Required action:
Pull each line holding "that" out of the entries below.
----- Records shown
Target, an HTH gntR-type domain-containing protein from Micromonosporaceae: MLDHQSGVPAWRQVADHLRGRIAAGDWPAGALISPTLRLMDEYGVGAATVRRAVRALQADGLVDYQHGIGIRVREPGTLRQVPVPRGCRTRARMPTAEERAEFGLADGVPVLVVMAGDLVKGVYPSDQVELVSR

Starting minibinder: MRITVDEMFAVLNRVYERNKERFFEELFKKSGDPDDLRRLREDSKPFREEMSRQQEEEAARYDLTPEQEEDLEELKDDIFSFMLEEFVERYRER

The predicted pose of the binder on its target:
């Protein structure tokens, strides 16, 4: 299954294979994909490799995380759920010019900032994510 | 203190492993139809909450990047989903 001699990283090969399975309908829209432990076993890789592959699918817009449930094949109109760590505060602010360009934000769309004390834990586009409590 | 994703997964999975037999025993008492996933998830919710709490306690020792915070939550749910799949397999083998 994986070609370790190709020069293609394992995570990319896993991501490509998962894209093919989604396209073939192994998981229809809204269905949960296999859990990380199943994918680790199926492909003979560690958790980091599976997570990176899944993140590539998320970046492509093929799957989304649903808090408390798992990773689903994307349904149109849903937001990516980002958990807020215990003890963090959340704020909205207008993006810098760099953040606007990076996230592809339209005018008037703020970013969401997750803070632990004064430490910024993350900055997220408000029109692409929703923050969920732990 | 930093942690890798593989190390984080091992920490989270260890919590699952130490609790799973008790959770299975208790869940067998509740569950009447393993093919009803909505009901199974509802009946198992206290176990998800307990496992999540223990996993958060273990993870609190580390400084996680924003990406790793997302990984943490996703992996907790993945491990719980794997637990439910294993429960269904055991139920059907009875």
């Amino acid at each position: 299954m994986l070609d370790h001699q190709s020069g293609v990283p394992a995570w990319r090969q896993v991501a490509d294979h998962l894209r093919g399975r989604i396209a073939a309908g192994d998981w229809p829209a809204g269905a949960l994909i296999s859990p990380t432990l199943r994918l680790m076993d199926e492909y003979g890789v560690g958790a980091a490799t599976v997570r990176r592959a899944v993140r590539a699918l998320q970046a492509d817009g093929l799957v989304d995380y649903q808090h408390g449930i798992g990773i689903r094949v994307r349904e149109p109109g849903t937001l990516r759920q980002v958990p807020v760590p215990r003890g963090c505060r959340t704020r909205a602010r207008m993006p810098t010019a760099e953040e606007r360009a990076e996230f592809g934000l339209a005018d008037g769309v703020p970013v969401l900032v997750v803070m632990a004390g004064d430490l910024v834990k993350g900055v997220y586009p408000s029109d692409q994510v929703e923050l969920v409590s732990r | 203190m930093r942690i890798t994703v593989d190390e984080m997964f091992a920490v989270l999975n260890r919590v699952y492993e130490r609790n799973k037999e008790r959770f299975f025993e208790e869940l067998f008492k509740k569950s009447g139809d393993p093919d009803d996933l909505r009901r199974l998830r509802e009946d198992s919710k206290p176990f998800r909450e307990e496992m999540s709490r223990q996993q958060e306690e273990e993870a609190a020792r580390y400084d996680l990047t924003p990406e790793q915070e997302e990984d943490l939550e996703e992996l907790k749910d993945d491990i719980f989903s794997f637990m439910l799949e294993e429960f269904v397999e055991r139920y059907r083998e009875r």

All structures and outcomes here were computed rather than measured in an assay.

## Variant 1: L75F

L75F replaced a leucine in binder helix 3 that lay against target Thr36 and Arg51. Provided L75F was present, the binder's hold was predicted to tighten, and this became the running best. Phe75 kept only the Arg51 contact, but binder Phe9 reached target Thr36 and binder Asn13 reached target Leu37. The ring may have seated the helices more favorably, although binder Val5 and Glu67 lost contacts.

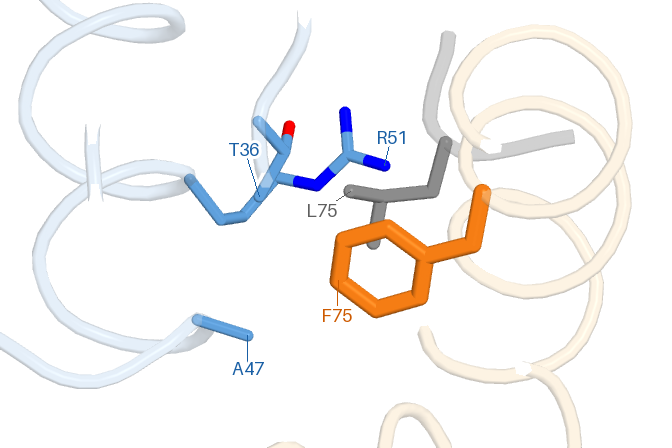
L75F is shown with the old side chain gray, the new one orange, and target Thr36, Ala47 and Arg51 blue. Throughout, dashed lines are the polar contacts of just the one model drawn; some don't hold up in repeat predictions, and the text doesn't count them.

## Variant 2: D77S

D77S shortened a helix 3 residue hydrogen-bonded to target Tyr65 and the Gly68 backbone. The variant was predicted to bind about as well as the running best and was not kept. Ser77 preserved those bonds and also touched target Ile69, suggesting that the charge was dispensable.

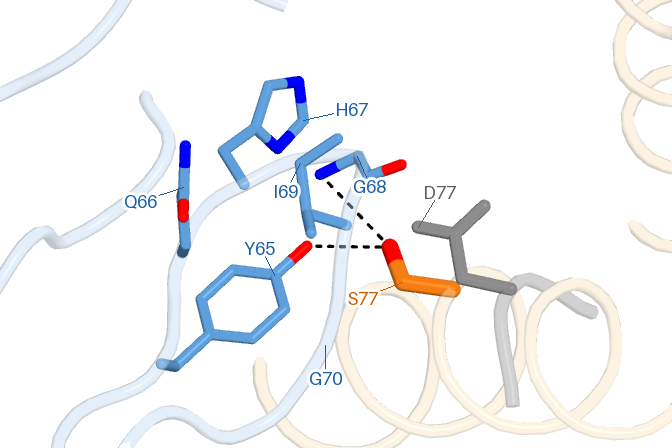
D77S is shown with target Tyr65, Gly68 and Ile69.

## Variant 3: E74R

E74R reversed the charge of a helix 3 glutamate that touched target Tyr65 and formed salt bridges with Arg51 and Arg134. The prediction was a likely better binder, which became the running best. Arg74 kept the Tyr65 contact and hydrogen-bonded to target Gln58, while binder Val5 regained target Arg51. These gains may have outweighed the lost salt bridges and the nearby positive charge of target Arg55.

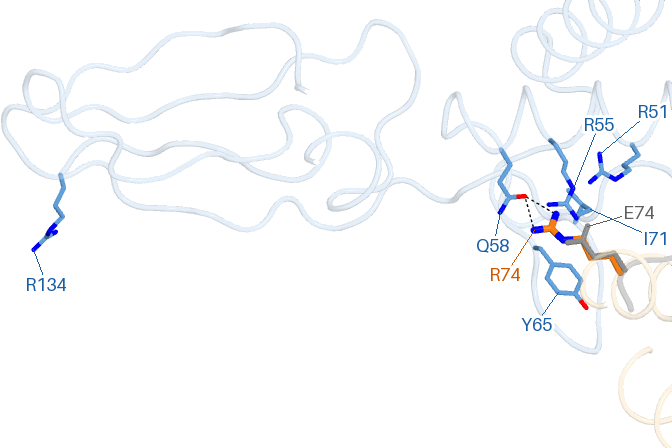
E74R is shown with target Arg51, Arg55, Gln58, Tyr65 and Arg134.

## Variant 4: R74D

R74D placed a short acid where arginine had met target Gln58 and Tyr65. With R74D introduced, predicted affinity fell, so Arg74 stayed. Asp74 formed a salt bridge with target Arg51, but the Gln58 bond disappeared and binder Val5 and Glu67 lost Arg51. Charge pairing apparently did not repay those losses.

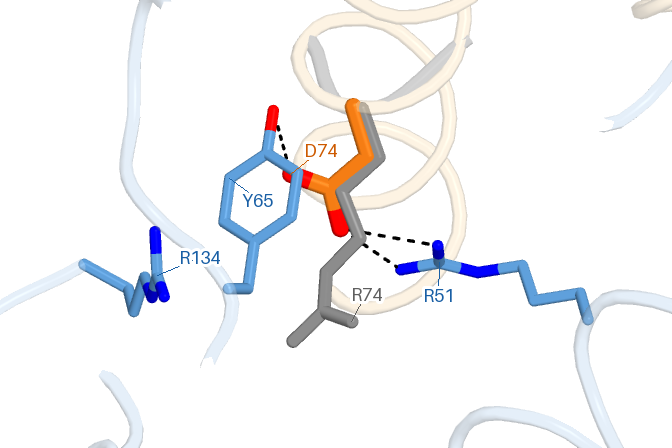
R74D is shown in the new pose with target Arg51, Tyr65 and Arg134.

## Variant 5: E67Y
----------
Task response:
L75F replaced a leucine in binder helix 3 that lay against target Thr36 and Arg51. Provided L75F was present, the binder's hold was predicted to tighten, and this became the running best. Phe75 kept only the Arg51 contact, but binder Phe9 reached target Thr36 and binder Asn13 reached target Leu37. The ring may have seated the helices more favorably, although binder Val5 and Glu67 lost contacts.
D77S shortened a helix 3 residue hydrogen-bonded to target Tyr65 and the Gly68 backbone. The variant was predicted to bind about as well as the running best and was not kept. Ser77 preserved those bonds and also touched target Ile69, suggesting that the charge was dispensable.
E74R reversed the charge of a helix 3 glutamate that touched target Tyr65 and formed salt bridges with Arg51 and Arg134. The prediction was a likely better binder, which became the running best. Arg74 kept the Tyr65 contact and hydrogen-bonded to target Gln58, while binder Val5 regained target Arg51. These gains may have outweighed the lost salt bridges and the nearby positive charge of target Arg55.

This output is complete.